ML has been around for a long time. People have been using GPUs in ML since AlexNet in 2012, not just after blockchain hype started to die down.
- Comment on Arm's to launch first self-made processors, poaching employees from clients: Reports 1 month ago:
I think what they meant by that is “is this different wrt antitrust compared to Intel and x86?”
Intel both owns the x86 ISA and designs processors for it, though the situation is more favorable in that AMD owns x86-64 and obviously also designs their own processors.
- Comment on DeepSeek Proves It: Open Source is the Secret to Dominating Tech Markets (and Wall Street has it wrong). 1 month ago:
I would say that in comparison to the standards used for top ML conferences, the paper is relatively light on the details. But nonetheless some folks have been able to reimplement portions of their techniques.
ML in general has a reproducibility crisis. Lots of papers are extremely hard to reproduce, even if they’re open source, since the optimization process is partly random (ordering of batches, augmentations, nondeterminism in GPUs etc.), and unfortunately even with seeding, the randomness is not guaranteed to be consistent across platforms.
- Comment on Time to get serious with E2E encrypted messaging 1 month ago:
No, the server is on the github account linked above as well. The repo is here.
Signal however doesn’t federate and does not generally support third-party clients.
- Comment on Time to get serious with E2E encrypted messaging 1 month ago:
I used to do something like this before Signal became a thing. We used to use OTR via the Pidgin OTR plugin to send encrypted messages over Google Hangouts.
It was pretty funny to check the official Hangouts web client and see nonsensical text being sent.
- Comment on xkcd #3047: Rotary Tool 1 month ago:
The sidereal telescope mount one seems to be right (approx 1 rotation per day).

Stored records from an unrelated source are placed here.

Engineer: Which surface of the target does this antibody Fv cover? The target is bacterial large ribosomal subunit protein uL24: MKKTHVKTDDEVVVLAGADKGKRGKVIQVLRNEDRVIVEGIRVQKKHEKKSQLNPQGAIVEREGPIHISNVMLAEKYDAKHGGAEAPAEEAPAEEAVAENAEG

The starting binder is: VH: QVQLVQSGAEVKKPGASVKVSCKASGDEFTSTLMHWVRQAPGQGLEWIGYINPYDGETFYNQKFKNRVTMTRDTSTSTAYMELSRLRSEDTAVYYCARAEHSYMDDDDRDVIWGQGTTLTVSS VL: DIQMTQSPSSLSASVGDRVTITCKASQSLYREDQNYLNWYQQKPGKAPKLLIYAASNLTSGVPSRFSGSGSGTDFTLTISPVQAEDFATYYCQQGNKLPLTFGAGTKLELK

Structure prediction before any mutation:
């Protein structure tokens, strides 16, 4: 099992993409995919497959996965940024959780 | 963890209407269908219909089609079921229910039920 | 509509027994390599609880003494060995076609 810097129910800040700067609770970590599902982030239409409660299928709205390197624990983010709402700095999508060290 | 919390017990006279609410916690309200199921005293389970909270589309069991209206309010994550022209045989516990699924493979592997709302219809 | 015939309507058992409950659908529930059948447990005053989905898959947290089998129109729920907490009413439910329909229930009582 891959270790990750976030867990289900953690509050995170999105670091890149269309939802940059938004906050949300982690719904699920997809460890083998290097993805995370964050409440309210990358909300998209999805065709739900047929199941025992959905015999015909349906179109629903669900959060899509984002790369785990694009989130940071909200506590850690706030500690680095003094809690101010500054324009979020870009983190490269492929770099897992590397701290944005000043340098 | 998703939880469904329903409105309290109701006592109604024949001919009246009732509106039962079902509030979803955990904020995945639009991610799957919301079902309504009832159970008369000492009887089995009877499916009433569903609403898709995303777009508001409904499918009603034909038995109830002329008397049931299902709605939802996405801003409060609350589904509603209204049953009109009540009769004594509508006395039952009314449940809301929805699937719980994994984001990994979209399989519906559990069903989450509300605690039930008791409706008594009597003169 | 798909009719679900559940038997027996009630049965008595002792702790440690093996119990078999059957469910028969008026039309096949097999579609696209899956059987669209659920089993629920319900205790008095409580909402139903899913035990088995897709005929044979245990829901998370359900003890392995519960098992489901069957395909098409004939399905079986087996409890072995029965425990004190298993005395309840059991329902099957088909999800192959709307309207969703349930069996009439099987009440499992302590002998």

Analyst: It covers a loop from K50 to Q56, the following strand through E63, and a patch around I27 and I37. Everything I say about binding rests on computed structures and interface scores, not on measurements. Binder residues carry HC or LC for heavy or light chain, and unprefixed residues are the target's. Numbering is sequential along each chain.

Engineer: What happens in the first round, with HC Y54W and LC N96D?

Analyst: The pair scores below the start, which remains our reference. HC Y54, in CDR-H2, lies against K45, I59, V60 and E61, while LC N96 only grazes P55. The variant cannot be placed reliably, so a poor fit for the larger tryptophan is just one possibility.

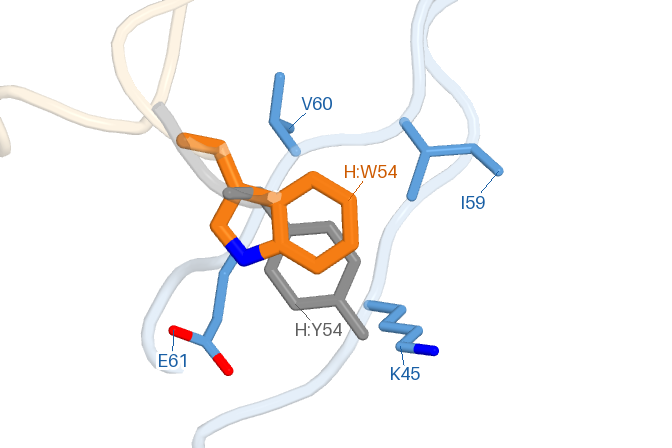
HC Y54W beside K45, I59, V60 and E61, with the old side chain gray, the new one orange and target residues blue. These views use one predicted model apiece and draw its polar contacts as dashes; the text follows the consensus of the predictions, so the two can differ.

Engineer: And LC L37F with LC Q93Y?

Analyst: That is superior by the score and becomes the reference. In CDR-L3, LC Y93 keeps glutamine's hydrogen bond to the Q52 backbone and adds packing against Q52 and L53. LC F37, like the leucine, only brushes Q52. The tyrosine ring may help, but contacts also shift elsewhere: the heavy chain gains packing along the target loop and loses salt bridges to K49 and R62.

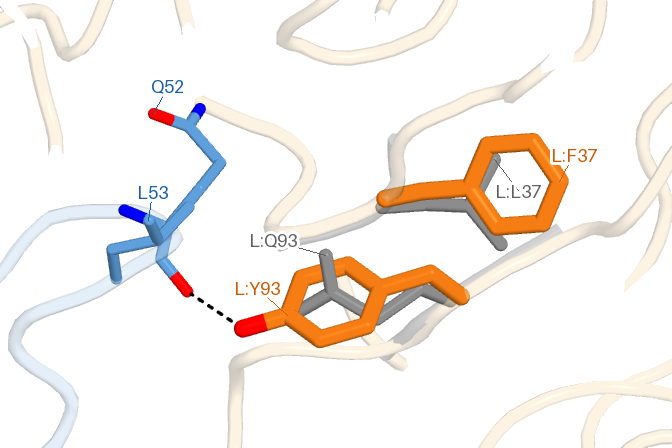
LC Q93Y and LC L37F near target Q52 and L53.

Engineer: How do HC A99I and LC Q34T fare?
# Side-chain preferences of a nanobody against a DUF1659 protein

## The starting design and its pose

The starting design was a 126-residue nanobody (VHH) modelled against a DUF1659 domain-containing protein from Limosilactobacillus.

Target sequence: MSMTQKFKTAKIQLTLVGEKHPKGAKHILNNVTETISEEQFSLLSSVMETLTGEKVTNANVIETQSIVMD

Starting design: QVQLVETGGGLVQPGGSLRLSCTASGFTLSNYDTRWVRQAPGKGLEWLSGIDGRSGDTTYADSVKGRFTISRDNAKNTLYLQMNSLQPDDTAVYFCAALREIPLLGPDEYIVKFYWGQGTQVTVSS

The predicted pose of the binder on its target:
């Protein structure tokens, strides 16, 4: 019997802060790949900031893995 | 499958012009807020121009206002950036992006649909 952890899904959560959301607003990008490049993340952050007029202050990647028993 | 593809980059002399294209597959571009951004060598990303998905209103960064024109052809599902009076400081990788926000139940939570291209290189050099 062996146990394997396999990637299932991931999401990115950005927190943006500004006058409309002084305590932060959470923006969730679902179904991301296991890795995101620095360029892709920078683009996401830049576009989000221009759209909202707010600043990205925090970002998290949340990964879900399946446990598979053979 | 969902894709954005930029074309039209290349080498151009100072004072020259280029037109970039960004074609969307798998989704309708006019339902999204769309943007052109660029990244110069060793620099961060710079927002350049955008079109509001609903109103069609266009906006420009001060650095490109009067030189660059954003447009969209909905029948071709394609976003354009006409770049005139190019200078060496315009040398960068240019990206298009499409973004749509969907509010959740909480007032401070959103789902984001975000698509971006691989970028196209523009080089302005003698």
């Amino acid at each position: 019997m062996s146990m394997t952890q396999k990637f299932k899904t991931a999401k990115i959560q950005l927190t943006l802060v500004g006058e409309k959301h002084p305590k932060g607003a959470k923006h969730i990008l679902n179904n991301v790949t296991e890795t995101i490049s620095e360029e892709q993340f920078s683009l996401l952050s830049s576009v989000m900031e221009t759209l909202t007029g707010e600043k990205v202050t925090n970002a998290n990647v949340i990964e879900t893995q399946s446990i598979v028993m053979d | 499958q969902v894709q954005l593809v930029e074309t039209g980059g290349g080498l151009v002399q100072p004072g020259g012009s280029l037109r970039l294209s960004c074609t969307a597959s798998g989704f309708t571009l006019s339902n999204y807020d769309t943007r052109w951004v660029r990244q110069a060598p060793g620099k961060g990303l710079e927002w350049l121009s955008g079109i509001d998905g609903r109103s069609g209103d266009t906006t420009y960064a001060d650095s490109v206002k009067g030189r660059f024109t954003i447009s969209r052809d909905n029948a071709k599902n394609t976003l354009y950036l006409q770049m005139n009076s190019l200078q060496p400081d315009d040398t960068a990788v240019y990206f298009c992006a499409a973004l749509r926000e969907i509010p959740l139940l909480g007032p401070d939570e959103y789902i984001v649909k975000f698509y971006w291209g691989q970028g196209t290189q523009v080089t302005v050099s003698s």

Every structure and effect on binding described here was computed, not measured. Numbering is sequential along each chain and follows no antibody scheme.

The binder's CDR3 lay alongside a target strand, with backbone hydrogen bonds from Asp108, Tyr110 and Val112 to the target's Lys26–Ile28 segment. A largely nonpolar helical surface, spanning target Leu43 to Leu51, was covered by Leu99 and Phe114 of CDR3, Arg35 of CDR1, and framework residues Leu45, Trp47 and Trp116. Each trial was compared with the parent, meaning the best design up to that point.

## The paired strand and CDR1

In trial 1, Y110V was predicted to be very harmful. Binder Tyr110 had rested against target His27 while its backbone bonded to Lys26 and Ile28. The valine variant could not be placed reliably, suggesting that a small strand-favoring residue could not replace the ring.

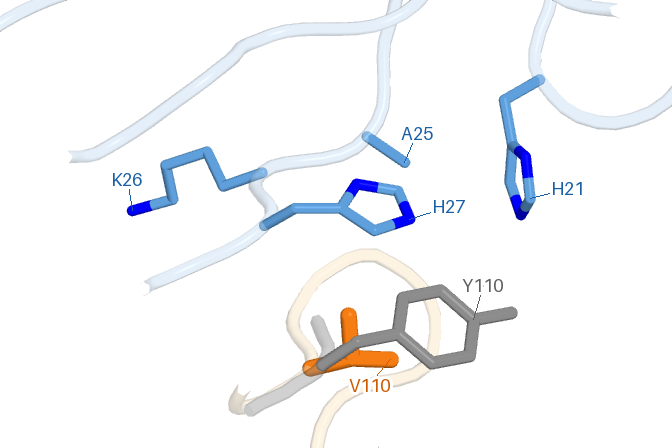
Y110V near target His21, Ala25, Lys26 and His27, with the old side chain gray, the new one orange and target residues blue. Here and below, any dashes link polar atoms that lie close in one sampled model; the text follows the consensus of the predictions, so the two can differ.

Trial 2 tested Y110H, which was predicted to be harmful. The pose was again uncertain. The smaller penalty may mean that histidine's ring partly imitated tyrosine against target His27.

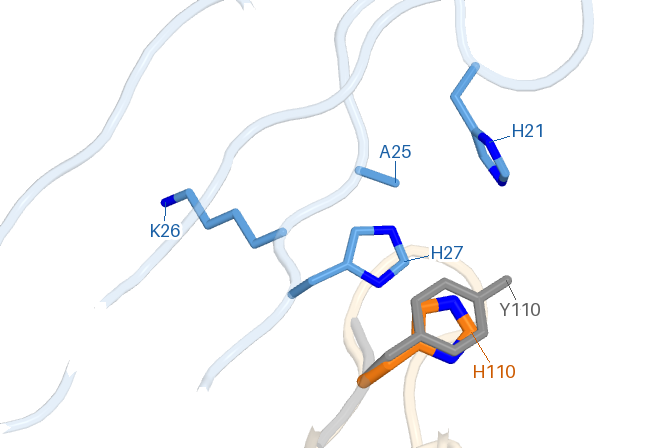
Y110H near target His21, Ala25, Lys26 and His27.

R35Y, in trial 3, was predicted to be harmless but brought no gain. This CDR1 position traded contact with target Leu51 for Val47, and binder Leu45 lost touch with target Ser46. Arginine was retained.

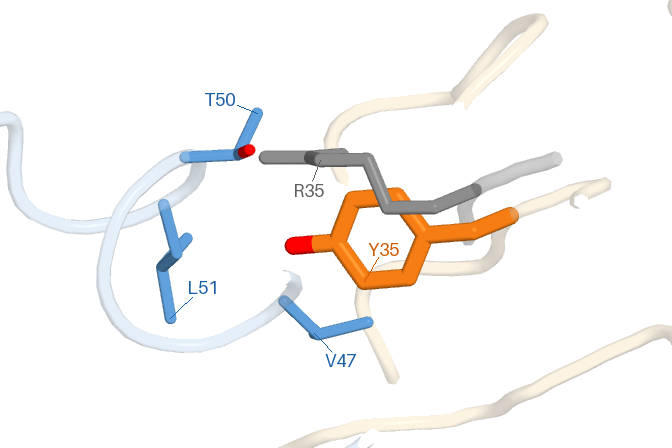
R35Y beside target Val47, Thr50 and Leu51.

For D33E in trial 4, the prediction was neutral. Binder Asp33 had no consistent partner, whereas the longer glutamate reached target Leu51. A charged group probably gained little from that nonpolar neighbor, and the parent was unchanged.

- Comment on Nobel Prize 2024 5 months ago:
I work in an ML-adjacent field (CV) and I thought I’d add that AI and ML aren’t quite the same thing. You can have non-learning based methods that fall under the field of AI - for instance, tree search methods can be pretty effective algorithms to define an agent for relatively simple games like checkers, and they don’t require any learning whatsoever.
Normally, we say Deep Learning (the subfield of ML that relates to deep neural networks, including LLMs) is a subset of Machine Learning, which in turn is a subset of AI.
Like others have mentioned, AI is just a poorly defined term unfortunately, largely because intelligence isn’t a well defined term either. In my undergrad we defined an AI system as a programmed system that has the capacity to do tasks that are considered to require intelligence. Obviously, this definition gets flaky since not everyone agrees on what tasks would be considered to require intelligence. This also has the problem where when the field solves a problem, people (including those in the field) tend to think “well, if we could solve it, surely it couldn’t have really required intelligence” and then move the goal posts. We’ve seen that already with games like Chess and Go, as well as CV tasks like image recognition and object detection at super-human accuracy.